--- Material shown ---

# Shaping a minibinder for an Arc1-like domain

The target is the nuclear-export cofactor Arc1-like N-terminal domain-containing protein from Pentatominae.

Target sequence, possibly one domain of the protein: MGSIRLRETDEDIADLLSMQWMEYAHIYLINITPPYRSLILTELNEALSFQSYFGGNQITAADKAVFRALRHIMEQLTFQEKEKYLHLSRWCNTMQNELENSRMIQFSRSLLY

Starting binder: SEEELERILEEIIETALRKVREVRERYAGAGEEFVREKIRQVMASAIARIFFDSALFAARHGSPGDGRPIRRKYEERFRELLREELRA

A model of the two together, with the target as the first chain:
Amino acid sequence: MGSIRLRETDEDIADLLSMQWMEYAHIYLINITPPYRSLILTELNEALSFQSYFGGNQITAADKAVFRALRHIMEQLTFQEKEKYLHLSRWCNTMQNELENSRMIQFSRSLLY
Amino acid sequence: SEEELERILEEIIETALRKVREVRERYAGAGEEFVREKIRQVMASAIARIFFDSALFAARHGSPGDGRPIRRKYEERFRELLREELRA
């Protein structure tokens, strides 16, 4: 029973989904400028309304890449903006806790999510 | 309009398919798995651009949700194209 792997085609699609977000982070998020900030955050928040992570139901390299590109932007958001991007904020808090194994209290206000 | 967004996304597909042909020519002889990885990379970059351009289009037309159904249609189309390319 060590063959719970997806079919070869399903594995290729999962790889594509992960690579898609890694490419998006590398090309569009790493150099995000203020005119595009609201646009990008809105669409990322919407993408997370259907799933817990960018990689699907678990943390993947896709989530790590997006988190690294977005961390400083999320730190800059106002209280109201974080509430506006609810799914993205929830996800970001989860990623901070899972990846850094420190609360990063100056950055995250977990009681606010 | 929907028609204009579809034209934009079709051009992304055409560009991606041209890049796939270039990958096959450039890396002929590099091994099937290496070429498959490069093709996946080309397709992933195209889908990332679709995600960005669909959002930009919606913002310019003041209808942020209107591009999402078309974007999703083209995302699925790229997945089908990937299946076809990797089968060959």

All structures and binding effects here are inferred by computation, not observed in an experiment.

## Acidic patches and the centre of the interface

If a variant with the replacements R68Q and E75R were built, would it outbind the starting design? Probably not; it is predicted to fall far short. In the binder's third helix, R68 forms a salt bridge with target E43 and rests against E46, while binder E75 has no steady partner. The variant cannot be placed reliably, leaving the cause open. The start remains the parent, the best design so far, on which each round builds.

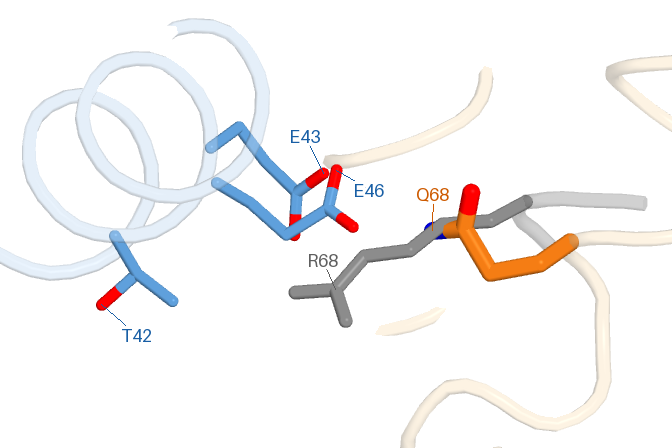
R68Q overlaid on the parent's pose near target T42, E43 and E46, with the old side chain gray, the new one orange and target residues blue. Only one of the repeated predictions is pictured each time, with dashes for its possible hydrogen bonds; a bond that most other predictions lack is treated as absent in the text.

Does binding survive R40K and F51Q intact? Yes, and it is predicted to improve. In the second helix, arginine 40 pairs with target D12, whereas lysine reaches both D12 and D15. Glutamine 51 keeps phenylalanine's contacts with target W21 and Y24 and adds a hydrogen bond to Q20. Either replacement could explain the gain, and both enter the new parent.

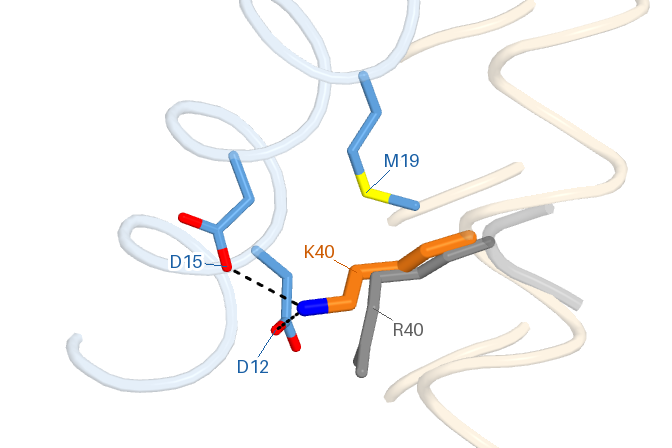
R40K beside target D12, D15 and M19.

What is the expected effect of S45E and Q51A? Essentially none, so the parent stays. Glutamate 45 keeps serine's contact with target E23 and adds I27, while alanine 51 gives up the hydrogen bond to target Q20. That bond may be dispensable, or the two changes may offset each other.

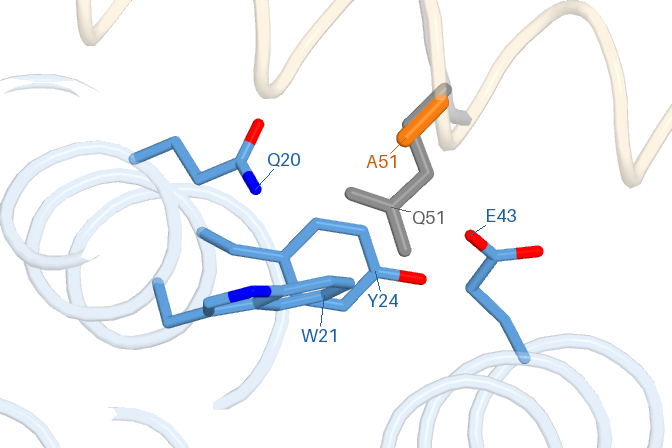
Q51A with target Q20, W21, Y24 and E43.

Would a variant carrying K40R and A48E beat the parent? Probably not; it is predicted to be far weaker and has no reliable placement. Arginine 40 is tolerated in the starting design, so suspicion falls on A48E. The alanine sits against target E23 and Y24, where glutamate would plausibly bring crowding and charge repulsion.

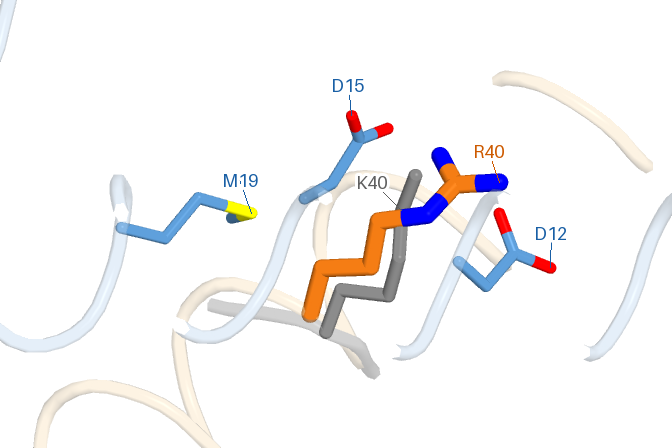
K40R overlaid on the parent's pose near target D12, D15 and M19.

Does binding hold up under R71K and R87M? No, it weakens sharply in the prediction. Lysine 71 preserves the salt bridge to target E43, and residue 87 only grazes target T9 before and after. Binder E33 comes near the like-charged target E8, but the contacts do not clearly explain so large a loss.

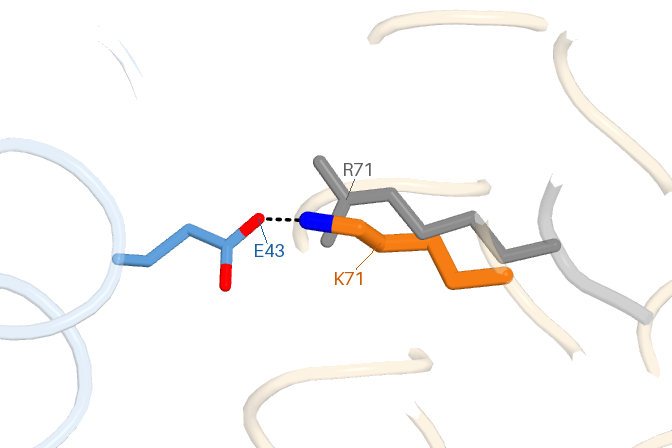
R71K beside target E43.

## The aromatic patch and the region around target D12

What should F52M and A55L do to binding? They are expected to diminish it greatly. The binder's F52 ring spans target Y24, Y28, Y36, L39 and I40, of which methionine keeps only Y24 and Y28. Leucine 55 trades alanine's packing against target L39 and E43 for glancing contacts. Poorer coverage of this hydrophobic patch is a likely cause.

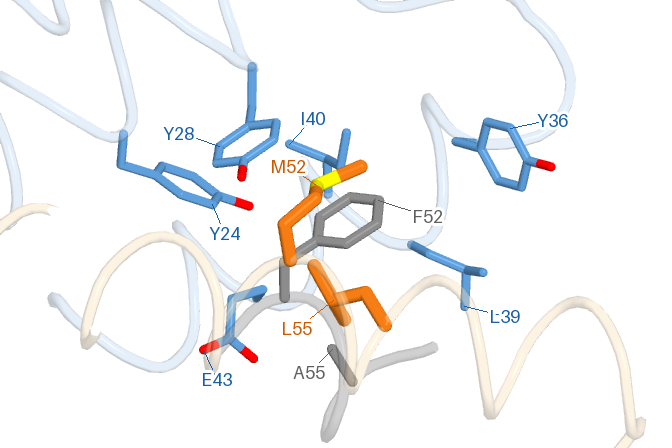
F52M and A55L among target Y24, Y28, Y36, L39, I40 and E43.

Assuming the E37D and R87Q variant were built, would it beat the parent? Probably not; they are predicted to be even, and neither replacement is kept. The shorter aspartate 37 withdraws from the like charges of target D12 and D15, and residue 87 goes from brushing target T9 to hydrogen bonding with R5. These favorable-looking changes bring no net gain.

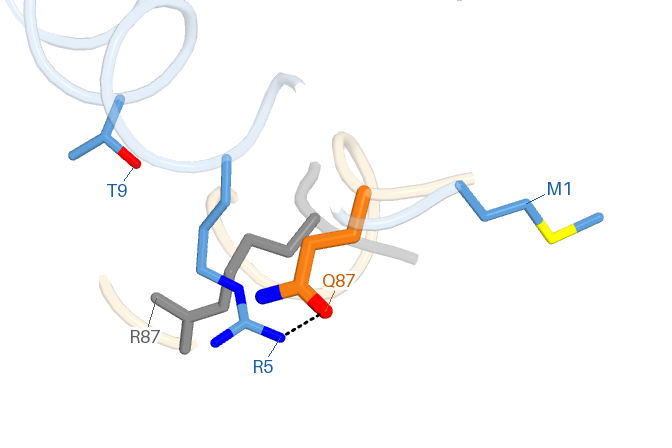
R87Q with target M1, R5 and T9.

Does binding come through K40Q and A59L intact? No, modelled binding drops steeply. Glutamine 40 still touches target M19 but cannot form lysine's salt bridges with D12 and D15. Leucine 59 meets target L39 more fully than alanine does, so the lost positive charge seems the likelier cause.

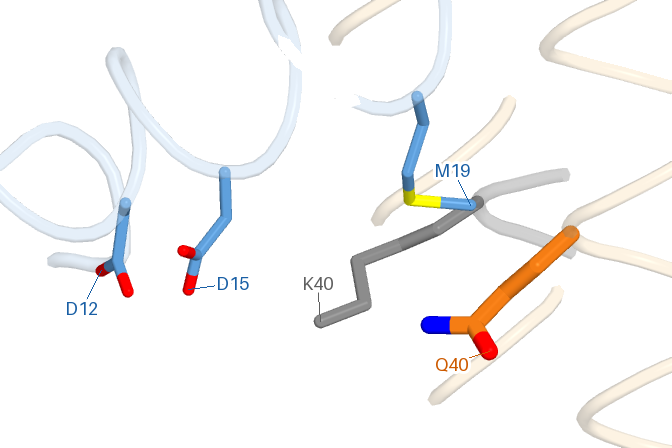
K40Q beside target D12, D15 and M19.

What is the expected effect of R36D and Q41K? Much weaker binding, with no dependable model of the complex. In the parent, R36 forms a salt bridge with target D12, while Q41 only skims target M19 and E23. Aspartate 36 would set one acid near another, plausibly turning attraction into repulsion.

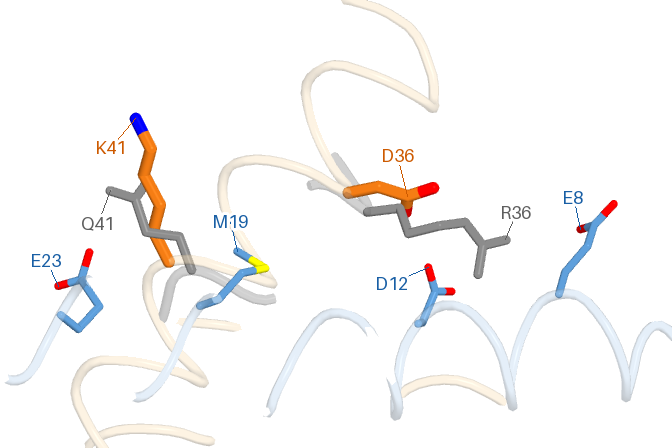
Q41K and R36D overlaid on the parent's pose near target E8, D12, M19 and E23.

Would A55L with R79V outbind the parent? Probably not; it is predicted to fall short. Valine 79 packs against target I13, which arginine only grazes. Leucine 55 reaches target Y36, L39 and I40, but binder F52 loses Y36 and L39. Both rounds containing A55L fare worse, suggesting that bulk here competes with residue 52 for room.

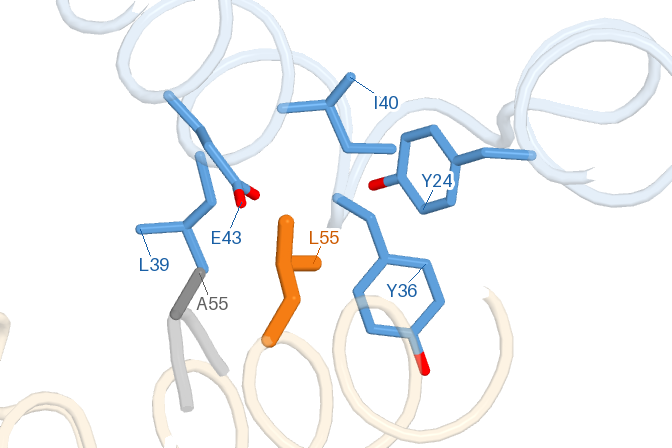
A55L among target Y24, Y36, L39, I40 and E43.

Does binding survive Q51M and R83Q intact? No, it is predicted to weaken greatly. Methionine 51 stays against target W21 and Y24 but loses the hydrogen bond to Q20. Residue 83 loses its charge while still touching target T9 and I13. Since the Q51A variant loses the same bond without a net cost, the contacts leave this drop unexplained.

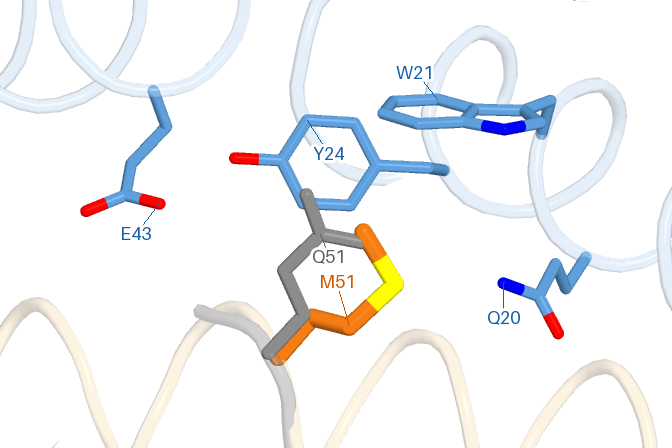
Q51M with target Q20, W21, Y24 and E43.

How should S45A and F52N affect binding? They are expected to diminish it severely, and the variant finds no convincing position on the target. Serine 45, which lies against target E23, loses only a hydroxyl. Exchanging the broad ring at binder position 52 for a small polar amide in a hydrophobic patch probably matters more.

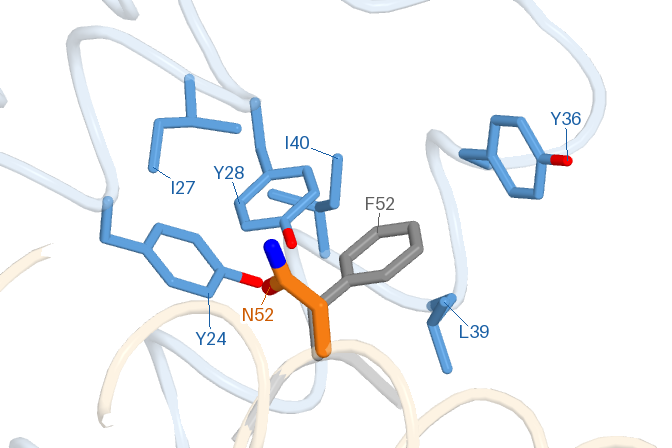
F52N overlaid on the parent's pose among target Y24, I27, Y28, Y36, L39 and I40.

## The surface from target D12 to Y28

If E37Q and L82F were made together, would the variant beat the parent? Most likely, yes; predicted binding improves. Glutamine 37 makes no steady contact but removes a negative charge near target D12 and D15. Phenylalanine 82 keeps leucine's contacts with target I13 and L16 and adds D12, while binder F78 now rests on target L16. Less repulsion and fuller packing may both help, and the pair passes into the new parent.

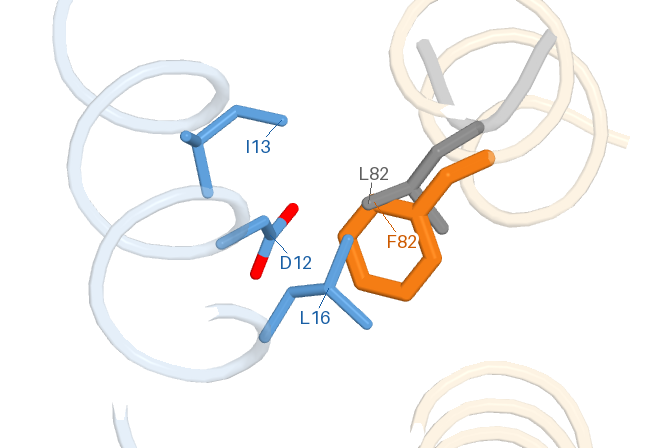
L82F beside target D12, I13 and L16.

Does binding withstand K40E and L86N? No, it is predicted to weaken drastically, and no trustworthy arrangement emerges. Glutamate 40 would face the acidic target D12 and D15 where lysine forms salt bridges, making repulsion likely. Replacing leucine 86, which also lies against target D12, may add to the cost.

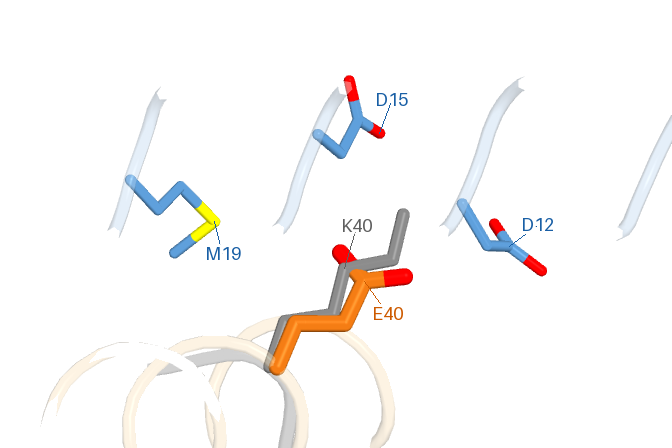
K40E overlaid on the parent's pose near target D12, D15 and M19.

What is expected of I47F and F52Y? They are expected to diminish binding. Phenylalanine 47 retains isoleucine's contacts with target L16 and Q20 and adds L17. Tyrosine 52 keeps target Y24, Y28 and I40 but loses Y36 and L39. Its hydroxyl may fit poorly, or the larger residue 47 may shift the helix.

---

§ Action item: Scan the data for lines containing "were" and copy all of them.

§ Result for this task:
If a variant with the replacements R68Q and E75R were built, would it outbind the starting design? Probably not; it is predicted to fall far short. In the binder's third helix, R68 forms a salt bridge with target E43 and rests against E46, while binder E75 has no steady partner. The variant cannot be placed reliably, leaving the cause open. The start remains the parent, the best design so far, on which each round builds.
Assuming the E37D and R87Q variant were built, would it beat the parent? Probably not; they are predicted to be even, and neither replacement is kept. The shorter aspartate 37 withdraws from the like charges of target D12 and D15, and residue 87 goes from brushing target T9 to hydrogen bonding with R5. These favorable-looking changes bring no net gain.
If E37Q and L82F were made together, would the variant beat the parent? Most likely, yes; predicted binding improves. Glutamine 37 makes no steady contact but removes a negative charge near target D12 and D15. Phenylalanine 82 keeps leucine's contacts with target I13 and L16 and adds D12, while binder F78 now rests on target L16. Less repulsion and fuller packing may both help, and the pair passes into the new parent.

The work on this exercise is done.